» What you should do:
Your answer should be only the lines below from the one with "Client: How does" to the one with "Client: Tell me", repeated exactly, ends included.

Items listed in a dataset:
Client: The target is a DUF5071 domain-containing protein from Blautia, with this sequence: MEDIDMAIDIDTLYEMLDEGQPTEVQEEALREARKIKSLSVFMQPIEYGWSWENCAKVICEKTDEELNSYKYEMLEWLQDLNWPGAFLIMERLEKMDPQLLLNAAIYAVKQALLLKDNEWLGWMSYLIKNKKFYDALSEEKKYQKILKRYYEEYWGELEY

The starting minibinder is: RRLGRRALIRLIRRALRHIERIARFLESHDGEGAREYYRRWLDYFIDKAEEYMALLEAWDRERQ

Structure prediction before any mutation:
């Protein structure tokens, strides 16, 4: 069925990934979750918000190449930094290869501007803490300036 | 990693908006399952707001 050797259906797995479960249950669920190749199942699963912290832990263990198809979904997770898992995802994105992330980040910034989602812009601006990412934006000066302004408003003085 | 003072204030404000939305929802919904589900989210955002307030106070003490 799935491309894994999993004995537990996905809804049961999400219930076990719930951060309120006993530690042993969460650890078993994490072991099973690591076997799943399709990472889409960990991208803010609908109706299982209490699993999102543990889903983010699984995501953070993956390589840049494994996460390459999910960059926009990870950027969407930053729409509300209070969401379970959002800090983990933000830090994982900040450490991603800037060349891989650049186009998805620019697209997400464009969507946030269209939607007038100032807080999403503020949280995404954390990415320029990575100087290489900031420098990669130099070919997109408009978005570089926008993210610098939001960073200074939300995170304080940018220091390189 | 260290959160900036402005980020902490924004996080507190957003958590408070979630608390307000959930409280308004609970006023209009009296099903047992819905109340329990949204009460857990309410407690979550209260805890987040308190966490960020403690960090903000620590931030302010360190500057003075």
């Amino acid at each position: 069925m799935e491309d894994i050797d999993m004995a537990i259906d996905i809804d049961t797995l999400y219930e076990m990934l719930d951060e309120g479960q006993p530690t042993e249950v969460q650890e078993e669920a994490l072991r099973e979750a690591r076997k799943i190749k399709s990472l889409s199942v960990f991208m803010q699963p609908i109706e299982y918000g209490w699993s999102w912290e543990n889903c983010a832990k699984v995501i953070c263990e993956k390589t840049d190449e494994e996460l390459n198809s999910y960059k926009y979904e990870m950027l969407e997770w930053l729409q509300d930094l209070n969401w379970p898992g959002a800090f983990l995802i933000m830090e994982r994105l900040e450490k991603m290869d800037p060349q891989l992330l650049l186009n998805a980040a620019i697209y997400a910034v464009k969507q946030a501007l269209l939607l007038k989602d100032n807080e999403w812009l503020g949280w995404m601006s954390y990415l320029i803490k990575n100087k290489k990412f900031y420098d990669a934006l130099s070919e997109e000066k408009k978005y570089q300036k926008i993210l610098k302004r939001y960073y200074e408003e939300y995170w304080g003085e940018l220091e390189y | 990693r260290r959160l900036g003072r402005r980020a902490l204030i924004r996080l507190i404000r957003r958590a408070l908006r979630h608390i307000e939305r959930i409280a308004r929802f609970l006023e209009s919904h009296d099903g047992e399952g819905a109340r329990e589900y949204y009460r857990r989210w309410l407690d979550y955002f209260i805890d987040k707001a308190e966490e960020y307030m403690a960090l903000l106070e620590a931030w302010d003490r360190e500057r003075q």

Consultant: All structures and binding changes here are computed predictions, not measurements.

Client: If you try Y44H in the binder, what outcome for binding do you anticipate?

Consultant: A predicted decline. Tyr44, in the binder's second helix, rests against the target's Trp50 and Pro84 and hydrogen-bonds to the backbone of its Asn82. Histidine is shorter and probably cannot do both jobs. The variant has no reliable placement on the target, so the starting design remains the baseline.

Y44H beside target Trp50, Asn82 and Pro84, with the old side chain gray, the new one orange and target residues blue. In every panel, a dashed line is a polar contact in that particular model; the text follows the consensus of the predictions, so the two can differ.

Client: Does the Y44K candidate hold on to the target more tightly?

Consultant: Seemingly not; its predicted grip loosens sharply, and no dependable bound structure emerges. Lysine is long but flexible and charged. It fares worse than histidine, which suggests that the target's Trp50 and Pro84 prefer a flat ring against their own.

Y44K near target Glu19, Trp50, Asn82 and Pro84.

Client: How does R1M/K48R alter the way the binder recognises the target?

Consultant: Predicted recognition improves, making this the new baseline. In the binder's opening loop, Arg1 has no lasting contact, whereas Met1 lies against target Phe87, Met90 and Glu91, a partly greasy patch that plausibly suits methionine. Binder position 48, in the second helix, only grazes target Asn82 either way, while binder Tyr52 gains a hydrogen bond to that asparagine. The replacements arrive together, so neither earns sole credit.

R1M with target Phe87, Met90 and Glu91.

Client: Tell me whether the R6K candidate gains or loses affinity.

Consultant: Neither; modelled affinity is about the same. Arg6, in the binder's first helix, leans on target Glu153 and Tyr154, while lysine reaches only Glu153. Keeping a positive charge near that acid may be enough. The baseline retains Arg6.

» The answer:
Client: How does R1M/K48R alter the way the binder recognises the target?

Consultant: Predicted recognition improves, making this the new baseline. In the binder's opening loop, Arg1 has no lasting contact, whereas Met1 lies against target Phe87, Met90 and Glu91, a partly greasy patch that plausibly suits methionine. Binder position 48, in the second helix, only grazes target Asn82 either way, while binder Tyr52 gains a hydrogen bond to that asparagine. The replacements arrive together, so neither earns sole credit.

R1M with target Phe87, Met90 and Glu91.

Client: Tell me whether the R6K candidate gains or loses affinity.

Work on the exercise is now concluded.